Groups currently excluded from active travel and the reasons for this exclusion.

How factors like poverty, disability, and local infrastructure impact active travel access and safety.

Successful initiatives, in the UK or internationally, that have improved inclusivity in active travel.

Actions, policies, or resources that could help overcome barriers to active travel for all, whether through infrastructure, funding, or community engagement.

Fabian Hamilton MP, co-chair of the APPGCW, said: ‘’The many individual and societal benefits of active travel are both well documented and researched. From public health to air pollution, many of the challenges that we face today could be tackled in part by seeing an increase in the number of people cycling, walking and wheeling.
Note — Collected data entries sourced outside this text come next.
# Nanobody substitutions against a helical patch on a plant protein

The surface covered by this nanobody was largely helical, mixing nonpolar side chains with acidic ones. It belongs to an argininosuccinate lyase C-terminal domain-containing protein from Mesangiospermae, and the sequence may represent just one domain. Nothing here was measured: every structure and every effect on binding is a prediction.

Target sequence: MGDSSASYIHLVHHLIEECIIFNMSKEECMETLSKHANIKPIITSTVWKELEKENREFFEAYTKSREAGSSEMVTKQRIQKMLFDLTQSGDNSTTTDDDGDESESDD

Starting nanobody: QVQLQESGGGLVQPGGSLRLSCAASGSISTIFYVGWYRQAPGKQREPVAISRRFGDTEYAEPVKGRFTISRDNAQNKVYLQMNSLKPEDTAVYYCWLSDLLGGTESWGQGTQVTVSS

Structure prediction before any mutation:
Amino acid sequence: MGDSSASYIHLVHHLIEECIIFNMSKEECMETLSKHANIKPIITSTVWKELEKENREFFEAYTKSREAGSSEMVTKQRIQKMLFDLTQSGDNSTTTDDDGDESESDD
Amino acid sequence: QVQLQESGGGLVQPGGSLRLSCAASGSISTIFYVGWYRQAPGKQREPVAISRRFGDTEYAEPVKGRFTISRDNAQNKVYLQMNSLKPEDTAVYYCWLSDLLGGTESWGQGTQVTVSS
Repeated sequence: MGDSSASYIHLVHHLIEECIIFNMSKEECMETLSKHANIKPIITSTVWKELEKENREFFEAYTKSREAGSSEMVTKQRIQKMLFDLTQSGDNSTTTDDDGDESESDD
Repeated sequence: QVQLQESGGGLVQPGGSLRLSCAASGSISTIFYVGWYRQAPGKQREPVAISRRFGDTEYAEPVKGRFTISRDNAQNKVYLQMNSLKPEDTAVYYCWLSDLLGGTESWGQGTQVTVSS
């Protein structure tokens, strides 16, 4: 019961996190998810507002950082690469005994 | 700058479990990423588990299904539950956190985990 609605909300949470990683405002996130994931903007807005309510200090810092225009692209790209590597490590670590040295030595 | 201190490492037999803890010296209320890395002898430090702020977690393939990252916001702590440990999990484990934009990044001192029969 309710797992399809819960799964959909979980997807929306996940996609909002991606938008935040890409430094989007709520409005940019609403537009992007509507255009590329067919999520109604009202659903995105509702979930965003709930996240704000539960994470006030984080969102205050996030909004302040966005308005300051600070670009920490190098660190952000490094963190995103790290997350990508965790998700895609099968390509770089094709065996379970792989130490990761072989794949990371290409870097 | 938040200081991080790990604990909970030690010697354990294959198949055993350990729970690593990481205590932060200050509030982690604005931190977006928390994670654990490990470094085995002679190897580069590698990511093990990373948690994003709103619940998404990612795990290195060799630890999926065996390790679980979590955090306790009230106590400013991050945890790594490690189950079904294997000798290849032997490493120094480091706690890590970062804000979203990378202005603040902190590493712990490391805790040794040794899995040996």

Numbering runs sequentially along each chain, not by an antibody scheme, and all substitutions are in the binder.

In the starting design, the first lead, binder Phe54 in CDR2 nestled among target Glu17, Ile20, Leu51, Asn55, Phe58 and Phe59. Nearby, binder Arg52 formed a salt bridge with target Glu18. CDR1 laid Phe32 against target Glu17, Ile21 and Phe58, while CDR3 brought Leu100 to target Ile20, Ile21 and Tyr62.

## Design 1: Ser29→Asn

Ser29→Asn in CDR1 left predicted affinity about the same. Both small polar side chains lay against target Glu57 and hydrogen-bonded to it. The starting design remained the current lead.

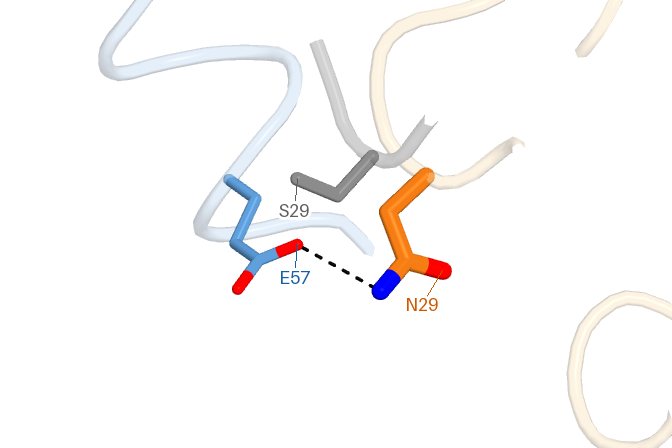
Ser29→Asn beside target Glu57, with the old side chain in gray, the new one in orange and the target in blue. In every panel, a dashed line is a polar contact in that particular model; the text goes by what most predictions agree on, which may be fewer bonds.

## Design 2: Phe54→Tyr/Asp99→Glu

‘’Sadly, there remain many barriers in place to ensuring that people from all backgrounds have equitable access to these methods of transport.

“This inquiry will look at why that is, and provide insight on how we can begin to remove some of those barriers. I look forward to working with a diverse and wide group of contributors to deliver this important inquiry.’’

The inquiry will seek written evidence, and hold an in-person evidence session on Monday, December 9, in Parliament.

Individuals and organisations with insights or experience related to these themes have also been invited by the APPGCW to share their accounts.

This inquiry will have an advisory board (of between five and eight members) which, as far as possible will represent the range of work being done at present in the UK to widen participation in active travel.

The members’ main role will be to give their views on the principal findings of the investigation and resultant recommendations.